Ho letto con interesse il punto di vista dell’economista Giuseppe Coco che, qualche giorno fa, è intervenuto su queste pagine a proposito del “professionismo della bontà”, partendo dall’ormai arcinoto episodio di Chiara Ferragni e del pandoro Balocco.
Coco si chiede – cito – “se si possa essere buoni e fare di questo la sostanza del proprio business, oppure del proprio lavoro.
Ovvero se si può legittimamente vivere del proprio essere buoni”.
Non posso però non dissentire quando a Chiara Ferragni e al suo modello di business accompagnato spesso ad attività di co-marketing benefico, Coco associa il lavoro di chi è direttamente impiegato nel Terzo Settore, ad esempio come fundraiser.
Per farlo cita Ricky Gervais e un momento del suo “After Life” in cui all’insistenza inopportuna (ed è forse l’aspetto che il peraltro generosissimo Gervais teneva a stigmatizzare) di un cosiddetto “dialogatore” preferisce la silenziosa presenza di un’anziana volontaria.
Ora, credo sia sotto gli occhi di tutti in quanti ambiti della vita di comunità le realtà del terzo settore intervengano per coprire zone d’ombra lasciate dallo Stato, a partire dalla gestione dell’handicap per finire con la cura del patrimonio culturale, passando per il sostegno alle persone sole, in condizione di bisogno o senza dimora, fino all’assistenza ai malati.
Quest’ultimo è l’ambito in cui interviene una realtà come ANT, che io presiedo oggi e che fu fondata 45 anni fa da mio padre, l’oncologo Franco Pannuti.
Abbiamo cominciato assistendo a domicilio un paziente oncologico in fase avanzata, poi sono diventati 100, 1000 all’anno e oggi ci troviamo ad assisterne 10.000, ogni anno, in 11 regioni italiane.
E il bisogno sarebbe ancora più grande.
È possibile realizzare tutto questo solo grazie all’impegno di volontari?
Chiaramente no.
I volontari sono stati la spinta e sono oggi il motore di ANT ma ad essi non poteva essere certo delegato il lavoro al domicilio dei pazienti: non avremmo potuto garantire cure continuative, reperibilità, turni… e così non è stato possibile proseguire la raccolta fondi necessaria a sostenere il lavoro degli operatori sanitari esclusivamente basandoci sull’iniziativa dei volontari.

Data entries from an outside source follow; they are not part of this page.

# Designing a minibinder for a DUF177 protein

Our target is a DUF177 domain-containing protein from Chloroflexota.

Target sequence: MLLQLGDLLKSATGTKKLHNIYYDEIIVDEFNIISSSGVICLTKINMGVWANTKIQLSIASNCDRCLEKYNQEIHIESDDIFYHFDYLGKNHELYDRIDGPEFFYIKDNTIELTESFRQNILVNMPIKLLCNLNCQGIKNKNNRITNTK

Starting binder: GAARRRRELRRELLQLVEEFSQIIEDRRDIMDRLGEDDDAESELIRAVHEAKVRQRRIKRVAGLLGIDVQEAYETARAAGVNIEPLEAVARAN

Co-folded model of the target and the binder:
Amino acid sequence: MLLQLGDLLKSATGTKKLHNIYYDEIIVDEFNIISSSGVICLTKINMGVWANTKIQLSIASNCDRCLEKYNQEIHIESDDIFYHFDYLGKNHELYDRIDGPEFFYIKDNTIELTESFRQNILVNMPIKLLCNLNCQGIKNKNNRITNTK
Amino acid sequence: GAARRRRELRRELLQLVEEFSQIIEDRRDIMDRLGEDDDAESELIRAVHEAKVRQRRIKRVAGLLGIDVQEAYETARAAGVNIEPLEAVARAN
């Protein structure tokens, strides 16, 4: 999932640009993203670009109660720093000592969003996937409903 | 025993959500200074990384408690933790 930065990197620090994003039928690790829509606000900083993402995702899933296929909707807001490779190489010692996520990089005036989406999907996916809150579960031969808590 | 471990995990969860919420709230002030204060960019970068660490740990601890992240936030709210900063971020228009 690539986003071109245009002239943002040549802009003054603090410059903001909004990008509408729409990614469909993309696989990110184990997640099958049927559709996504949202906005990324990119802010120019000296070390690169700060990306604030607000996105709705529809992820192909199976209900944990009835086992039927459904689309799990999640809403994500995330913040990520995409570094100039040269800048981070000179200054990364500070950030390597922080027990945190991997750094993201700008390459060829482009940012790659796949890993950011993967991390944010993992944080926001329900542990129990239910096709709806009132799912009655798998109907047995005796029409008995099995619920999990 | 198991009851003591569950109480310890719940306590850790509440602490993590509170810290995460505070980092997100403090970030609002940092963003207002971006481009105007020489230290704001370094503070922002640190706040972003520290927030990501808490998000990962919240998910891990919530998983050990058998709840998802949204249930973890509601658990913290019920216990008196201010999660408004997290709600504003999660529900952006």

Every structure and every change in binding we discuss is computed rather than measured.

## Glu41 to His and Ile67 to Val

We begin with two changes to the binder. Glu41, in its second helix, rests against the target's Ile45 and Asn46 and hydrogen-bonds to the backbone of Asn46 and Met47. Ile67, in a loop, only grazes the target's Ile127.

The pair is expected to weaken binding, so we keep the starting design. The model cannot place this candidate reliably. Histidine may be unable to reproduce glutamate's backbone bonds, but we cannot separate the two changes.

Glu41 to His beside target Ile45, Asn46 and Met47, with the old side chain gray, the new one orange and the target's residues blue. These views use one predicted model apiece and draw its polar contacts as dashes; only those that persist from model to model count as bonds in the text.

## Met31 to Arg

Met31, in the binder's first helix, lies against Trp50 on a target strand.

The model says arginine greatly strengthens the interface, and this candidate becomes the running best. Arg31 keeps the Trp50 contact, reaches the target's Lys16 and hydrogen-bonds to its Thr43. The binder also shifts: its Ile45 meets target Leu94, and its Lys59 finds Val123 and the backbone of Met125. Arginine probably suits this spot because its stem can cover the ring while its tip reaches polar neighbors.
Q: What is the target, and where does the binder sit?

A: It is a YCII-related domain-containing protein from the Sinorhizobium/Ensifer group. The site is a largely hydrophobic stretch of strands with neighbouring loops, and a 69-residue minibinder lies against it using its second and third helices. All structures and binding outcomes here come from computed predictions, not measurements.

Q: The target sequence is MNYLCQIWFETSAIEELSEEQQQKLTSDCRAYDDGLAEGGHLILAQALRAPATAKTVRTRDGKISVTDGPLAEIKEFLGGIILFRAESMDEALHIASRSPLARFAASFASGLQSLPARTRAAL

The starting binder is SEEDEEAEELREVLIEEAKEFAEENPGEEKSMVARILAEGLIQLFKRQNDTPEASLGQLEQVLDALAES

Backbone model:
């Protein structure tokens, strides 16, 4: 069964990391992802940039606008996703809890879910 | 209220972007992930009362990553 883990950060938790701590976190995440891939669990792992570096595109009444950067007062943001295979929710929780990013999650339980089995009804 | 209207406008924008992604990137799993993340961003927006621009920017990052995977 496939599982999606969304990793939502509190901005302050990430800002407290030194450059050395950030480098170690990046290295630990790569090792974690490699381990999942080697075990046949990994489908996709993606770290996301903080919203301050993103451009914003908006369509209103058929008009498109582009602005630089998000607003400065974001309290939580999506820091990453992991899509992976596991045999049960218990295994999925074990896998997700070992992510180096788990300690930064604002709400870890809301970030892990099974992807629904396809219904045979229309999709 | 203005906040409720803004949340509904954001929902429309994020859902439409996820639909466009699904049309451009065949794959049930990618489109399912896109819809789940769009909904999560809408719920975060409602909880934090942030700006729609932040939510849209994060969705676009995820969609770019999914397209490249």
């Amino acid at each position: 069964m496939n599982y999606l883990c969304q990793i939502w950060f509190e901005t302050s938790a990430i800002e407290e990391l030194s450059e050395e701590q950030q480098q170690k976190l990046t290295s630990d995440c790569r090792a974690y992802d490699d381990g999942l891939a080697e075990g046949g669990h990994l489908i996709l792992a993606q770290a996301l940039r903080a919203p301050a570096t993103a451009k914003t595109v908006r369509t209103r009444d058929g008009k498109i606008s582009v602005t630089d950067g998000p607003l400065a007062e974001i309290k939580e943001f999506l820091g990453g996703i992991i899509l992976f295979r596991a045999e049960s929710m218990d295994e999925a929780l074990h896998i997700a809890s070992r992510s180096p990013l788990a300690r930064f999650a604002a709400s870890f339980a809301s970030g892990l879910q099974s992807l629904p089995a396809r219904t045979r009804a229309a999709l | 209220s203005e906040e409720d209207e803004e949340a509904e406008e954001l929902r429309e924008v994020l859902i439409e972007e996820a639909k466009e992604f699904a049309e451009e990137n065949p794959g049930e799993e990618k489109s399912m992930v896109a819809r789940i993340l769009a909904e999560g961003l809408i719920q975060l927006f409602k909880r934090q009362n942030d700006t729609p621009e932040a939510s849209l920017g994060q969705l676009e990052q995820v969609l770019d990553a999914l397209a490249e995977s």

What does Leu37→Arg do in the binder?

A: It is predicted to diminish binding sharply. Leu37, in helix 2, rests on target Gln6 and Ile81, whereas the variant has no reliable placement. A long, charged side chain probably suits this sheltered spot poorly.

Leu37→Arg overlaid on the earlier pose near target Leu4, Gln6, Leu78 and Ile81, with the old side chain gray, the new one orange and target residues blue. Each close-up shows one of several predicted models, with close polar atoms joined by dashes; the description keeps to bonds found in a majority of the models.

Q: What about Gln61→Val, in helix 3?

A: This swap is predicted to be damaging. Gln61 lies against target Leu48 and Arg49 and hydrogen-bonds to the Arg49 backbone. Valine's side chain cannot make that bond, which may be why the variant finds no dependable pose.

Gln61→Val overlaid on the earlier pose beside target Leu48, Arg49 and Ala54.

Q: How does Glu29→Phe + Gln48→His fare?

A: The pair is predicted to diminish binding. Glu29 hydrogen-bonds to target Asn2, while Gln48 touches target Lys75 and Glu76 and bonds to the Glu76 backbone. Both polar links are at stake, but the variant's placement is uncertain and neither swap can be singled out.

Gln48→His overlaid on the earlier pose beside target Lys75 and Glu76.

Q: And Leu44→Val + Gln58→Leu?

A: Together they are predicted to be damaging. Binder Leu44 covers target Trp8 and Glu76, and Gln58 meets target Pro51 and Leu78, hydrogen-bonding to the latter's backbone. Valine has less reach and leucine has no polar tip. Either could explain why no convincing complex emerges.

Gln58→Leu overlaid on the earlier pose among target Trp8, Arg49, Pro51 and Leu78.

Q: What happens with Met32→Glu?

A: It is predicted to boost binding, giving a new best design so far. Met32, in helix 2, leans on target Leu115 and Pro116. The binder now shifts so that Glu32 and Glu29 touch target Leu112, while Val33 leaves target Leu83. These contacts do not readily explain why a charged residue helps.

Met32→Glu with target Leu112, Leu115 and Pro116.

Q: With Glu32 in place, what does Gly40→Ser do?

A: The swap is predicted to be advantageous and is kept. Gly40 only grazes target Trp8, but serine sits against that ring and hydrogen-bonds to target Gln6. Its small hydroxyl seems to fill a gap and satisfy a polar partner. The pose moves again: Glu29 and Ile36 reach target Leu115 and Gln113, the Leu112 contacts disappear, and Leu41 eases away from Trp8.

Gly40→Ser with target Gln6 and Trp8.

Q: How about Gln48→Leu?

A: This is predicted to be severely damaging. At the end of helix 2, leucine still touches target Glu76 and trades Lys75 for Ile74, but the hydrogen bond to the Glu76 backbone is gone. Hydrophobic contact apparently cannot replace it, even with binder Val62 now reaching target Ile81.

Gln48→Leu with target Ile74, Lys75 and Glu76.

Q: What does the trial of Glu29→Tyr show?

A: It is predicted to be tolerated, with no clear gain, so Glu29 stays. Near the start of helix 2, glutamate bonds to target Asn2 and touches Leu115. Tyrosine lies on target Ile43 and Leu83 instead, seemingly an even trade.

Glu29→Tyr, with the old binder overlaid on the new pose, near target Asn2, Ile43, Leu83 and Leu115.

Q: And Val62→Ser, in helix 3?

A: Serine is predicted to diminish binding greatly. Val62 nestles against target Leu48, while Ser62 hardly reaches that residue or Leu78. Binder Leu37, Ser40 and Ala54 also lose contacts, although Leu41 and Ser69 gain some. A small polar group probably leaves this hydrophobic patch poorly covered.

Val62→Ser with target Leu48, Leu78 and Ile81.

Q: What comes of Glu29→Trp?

Più siamo cresciuti, più abbiamo avuto bisogno di professionisti: persone preparate per confrontarsi con aziende sostenitrici e – banalmente – evitare di incorrere nelle “ingenuità” che abbiamo avuto sotto gli occhi proprio in questi giorni, persone a cui affidare il controllo di gestione, l’amministrazione e garantire quella trasparenza che è un dovere primario degli enti, non solo perché su di esso si basa la fiducia dei donatori ma perché sancito dalla Legge sul Terzo Settore.
“Una professionalizzazione profonda della bontà può solo generare danni, perché a valle di questo c’è il rischio di un crescente cinismo di una larga fetta della popolazione”, dice Coco.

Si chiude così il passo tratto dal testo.